Backstage at the Convention Center in Nashville, Big Chief Smiley Ricks is far from the costume he had left in progress back home. Nondescript in jeans and green T-shirt, he seems distracted, thinking perhaps of the house he and his sister had bought across Lake Pontchartrain. “That house is gone,” he says, quietly. “My sister got my mom and some of our nieces and nephews out, and we found one of my brothers and my nephew. I can’t find my other brother and his wife. But I will not worry about this now. We’re leaving everything in God’s hands.”
Smiley was raised in the Fisher Projects, notorious as a center of urban violence. But because it, too, is woven into the fabric of New Orleans, his way out was also within reach. “I didn’t make that lifestyle in the neighborhood,” he insists. “It made me what I am today. It was the music that took me from the streets, from doing things that were totally wrong to society. My cousin got me involved with his tribe, and when it started taking me a year to make my Indian suit, I liked that because I had to sew it right if I wanted to be pretty.”

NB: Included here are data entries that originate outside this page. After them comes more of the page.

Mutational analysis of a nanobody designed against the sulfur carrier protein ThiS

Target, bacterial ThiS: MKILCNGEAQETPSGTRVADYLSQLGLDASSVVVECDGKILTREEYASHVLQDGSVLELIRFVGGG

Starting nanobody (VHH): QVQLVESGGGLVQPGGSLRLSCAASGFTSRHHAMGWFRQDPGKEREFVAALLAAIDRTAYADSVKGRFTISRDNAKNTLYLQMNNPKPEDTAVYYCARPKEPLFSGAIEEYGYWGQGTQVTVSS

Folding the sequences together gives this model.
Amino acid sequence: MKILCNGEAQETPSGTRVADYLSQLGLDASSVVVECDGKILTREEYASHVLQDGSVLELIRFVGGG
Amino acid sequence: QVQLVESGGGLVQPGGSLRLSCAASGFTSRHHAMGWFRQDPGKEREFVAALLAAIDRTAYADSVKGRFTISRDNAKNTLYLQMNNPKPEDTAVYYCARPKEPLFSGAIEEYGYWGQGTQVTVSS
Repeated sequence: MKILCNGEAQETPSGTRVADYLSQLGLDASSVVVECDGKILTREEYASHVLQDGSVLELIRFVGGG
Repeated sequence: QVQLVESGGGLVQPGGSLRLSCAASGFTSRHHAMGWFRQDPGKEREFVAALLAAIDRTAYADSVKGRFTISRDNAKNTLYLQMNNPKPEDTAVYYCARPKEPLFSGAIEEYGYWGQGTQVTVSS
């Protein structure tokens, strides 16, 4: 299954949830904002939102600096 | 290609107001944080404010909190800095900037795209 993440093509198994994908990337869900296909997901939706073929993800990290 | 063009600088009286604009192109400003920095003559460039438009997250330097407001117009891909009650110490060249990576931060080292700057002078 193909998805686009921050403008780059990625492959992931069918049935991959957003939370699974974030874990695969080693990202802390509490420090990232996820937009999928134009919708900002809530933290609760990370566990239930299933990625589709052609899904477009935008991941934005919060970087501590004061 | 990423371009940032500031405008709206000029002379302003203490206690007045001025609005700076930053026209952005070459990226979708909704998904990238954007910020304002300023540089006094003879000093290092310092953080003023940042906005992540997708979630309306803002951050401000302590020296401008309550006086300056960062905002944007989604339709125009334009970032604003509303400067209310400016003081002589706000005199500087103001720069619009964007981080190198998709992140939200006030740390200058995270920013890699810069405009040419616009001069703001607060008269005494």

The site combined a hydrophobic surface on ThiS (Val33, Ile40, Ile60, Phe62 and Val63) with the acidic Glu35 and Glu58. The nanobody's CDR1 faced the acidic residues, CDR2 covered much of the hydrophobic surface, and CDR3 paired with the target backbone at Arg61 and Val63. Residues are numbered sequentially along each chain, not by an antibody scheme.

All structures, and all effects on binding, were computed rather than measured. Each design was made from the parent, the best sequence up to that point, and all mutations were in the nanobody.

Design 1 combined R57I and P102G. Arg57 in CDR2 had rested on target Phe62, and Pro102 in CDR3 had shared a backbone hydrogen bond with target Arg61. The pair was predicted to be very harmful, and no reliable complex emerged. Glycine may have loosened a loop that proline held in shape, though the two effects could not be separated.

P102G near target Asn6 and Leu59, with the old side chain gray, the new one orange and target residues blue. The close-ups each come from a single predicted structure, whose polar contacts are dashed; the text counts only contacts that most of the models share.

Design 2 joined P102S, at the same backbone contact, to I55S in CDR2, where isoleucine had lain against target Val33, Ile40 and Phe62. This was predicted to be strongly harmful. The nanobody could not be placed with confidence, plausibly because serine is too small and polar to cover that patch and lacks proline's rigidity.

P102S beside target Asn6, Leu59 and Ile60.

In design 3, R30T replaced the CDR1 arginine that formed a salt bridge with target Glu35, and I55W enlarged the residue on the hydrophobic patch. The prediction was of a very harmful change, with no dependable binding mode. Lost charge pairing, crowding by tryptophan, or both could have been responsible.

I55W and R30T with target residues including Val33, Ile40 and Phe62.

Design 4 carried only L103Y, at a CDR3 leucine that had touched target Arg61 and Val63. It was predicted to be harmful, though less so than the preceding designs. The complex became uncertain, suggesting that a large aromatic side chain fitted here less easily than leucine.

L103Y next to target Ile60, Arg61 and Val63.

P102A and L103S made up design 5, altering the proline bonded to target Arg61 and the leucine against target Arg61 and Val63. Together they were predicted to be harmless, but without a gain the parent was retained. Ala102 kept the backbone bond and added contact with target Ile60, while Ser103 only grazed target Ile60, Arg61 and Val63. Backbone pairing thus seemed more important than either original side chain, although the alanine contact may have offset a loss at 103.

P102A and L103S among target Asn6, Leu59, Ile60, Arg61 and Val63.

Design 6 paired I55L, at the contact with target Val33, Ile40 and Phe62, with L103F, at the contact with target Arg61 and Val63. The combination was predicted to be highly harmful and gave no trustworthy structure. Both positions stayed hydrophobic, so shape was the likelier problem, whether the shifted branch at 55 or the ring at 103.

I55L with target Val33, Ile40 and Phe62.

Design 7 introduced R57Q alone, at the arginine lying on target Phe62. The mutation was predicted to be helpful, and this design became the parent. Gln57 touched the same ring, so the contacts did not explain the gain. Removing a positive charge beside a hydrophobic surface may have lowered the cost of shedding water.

His rise to the rank of chief of his tribe, the Comanche Hunters, at age 20 opened a door toward other opportunities, including a stint on the road with Dr. John’s band. That world seems impossibly far away from Nashville, where Smiley has settled for the time being. “But I’ll tell you this here, and I really mean it from my heart,” he says. “That Indian culture was grounded there and it’s going to be there again. If you listen to some of the Indian music, now you understand what they’re talking about when they sing, ‘We won’t bow down, we don’t know how.’ When I hear that, I think things will come back there. It makes me want to go back right now…”

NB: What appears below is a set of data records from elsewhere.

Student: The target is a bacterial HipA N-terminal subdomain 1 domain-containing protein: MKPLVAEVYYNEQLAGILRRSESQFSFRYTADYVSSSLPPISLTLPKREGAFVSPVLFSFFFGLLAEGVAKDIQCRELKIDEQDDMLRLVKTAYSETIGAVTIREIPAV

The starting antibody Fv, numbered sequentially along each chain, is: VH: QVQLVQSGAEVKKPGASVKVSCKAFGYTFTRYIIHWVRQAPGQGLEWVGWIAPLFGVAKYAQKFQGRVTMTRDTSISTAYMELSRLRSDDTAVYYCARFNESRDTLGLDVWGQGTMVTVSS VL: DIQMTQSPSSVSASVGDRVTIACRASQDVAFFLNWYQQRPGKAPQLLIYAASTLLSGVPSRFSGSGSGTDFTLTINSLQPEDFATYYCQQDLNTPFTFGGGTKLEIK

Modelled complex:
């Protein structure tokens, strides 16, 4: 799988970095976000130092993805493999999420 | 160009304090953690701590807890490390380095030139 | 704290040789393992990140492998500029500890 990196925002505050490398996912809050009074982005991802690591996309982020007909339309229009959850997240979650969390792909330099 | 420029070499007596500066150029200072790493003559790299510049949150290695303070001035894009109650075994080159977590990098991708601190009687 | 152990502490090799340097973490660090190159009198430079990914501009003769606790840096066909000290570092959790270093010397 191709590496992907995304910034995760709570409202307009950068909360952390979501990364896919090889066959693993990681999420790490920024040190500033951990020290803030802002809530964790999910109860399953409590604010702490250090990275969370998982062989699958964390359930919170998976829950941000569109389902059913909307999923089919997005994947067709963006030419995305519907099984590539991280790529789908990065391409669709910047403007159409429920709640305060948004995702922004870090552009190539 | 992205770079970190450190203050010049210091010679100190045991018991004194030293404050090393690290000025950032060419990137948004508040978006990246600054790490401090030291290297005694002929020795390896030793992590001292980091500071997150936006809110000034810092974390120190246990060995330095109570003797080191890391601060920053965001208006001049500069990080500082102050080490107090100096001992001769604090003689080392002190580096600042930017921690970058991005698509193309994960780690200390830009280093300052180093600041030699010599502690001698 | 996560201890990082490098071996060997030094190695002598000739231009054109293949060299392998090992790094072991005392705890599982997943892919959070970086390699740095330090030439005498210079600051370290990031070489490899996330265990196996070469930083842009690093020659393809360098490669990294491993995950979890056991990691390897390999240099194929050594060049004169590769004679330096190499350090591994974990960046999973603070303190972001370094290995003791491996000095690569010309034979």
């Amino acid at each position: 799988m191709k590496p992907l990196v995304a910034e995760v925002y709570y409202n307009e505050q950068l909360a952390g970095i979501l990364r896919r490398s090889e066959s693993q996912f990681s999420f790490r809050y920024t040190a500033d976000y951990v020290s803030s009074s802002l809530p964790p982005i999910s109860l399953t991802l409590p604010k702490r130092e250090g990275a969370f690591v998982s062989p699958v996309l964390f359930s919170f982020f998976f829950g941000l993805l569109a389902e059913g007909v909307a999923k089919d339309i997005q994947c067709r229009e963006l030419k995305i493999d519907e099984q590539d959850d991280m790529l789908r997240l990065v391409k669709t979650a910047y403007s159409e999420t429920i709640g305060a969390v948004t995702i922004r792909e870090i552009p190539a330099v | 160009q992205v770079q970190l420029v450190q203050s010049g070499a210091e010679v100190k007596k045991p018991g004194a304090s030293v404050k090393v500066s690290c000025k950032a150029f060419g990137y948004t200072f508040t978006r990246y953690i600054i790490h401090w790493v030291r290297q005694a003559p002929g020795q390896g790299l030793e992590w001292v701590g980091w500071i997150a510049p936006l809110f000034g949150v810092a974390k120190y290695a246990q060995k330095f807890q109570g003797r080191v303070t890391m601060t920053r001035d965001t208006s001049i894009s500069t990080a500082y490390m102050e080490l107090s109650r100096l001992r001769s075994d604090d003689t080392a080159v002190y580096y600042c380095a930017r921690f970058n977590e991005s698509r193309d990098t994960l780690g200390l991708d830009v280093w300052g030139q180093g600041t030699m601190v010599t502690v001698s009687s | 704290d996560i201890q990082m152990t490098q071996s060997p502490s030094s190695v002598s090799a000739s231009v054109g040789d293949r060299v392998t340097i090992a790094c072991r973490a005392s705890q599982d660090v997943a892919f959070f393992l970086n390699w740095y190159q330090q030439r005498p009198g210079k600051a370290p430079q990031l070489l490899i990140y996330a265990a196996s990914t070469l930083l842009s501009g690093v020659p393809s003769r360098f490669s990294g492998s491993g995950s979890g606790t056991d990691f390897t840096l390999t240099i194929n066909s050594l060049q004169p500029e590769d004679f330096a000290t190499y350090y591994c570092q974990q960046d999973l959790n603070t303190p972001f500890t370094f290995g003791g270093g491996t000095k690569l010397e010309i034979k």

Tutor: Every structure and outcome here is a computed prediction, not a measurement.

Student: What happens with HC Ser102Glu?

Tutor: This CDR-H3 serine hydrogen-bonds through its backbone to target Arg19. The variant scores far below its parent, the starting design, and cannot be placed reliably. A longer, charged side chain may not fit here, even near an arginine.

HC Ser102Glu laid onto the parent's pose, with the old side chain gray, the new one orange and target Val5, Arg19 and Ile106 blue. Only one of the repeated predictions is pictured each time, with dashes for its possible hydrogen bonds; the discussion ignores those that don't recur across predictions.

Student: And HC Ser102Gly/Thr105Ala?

September 17, from the Walnut Valley Bluegrass Festival near Winfield, Kansas
Mike West answers to a Florida area code now. “It’s funny,” he says. “I’ve never owned a cell phone. My wife and I have traveled all around the world, but it took a natural disaster to make me buy one. And we happened to be in Florida when the storm hit.”

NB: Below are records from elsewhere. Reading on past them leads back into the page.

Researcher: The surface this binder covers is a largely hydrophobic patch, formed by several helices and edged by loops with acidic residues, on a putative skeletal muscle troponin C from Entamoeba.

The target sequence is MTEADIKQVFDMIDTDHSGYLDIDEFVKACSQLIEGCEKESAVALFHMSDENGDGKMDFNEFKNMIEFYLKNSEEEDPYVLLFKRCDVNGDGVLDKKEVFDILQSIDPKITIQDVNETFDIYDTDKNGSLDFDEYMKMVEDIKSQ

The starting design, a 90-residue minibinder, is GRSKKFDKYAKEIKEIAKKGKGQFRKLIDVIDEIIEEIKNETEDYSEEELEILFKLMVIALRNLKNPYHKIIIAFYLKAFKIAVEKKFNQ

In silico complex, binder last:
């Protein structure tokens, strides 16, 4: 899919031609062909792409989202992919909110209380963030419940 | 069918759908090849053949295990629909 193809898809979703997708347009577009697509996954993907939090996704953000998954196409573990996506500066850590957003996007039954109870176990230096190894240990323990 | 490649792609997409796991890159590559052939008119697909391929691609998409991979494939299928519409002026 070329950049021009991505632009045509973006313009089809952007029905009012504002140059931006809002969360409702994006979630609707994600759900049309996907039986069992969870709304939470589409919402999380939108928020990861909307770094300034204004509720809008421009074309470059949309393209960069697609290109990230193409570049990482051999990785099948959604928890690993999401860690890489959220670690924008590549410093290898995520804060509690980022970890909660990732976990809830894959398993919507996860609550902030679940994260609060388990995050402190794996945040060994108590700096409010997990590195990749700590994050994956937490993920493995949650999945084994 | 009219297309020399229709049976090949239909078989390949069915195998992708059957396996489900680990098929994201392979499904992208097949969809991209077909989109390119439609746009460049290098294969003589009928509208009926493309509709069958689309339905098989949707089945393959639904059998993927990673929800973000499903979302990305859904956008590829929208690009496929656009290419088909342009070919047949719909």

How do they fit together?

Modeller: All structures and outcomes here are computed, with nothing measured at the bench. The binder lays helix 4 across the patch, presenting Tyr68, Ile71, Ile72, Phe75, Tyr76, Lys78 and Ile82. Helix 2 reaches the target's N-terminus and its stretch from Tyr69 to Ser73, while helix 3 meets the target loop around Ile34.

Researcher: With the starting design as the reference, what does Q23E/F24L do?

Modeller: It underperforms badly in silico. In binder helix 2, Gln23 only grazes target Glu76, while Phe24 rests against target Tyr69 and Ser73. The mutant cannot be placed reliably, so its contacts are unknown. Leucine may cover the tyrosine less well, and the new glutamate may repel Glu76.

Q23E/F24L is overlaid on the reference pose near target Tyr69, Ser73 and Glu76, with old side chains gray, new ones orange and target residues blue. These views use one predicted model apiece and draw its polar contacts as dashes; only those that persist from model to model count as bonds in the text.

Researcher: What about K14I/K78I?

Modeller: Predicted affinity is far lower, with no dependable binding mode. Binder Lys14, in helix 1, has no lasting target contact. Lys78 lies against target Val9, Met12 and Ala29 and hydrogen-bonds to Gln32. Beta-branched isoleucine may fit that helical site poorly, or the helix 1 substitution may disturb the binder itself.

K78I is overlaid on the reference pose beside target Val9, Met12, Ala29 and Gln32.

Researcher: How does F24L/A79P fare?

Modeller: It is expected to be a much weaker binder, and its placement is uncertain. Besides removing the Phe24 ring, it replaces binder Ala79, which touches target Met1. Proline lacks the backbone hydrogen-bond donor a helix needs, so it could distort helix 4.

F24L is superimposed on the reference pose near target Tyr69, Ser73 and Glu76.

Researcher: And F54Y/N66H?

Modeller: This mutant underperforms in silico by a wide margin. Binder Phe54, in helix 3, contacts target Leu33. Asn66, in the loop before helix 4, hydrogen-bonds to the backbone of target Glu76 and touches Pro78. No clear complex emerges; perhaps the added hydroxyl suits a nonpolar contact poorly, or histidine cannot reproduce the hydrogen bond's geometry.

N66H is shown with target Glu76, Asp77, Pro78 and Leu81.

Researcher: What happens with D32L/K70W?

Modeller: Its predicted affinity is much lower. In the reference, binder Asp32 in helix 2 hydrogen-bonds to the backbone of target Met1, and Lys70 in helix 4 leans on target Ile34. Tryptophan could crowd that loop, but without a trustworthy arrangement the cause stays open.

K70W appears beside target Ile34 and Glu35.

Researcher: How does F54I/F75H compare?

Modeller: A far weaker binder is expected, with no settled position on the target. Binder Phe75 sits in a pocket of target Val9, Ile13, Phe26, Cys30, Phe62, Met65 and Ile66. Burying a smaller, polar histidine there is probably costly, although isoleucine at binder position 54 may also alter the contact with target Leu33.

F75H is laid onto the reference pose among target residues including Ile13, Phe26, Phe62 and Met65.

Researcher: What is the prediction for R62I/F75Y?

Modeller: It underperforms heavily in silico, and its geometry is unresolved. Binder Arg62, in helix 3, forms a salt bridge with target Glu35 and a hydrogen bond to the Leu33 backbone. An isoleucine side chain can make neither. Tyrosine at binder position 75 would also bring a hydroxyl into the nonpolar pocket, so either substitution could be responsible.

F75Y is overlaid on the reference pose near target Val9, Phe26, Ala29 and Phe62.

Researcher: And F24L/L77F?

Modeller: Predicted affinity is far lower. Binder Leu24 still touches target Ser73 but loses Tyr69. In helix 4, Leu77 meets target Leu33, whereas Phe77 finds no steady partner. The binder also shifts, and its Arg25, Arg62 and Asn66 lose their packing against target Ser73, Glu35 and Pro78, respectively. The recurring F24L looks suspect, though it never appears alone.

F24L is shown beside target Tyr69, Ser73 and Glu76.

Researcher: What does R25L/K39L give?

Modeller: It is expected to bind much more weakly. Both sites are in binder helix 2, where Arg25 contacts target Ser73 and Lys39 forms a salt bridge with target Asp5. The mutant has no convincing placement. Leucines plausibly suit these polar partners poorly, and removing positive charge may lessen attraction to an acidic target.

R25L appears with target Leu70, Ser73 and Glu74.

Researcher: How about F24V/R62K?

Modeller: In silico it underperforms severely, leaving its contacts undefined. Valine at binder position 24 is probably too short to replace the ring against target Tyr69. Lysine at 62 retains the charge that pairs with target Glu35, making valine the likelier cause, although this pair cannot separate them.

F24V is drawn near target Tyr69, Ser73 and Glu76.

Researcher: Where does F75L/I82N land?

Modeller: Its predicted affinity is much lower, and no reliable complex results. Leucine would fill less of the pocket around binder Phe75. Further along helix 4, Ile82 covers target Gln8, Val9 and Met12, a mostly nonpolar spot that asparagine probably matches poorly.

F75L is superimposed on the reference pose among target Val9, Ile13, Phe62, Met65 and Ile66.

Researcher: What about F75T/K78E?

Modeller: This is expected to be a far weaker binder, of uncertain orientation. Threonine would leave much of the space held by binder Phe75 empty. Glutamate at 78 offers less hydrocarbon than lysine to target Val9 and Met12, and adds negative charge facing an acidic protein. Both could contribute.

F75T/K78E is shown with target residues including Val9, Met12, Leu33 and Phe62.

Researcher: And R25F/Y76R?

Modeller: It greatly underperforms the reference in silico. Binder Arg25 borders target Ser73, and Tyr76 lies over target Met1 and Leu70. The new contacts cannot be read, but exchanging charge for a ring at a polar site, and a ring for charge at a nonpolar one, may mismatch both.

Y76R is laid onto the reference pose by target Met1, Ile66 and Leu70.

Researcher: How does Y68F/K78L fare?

West’s cell phone experience begins as another chapter of his life seems to be coming to an end. For ten years he has lived in New Orleans, an unlikely transplant to the cradle of jazz and R&B. Born in Australia, raised in England, trapped for a while on the music-biz treadmill while chasing his pop-star dream, he had come to the States as a tourist and wound up sticking around. For awhile, being a singer-songwriter, he thought about settling in Nashville, but when he couldn’t afford any of the apartments he’d found there, he made one of those cockeyed decisions that turned out to make sense after all: With $75 left to his name, West bought a Greyhound ticket to New Orleans.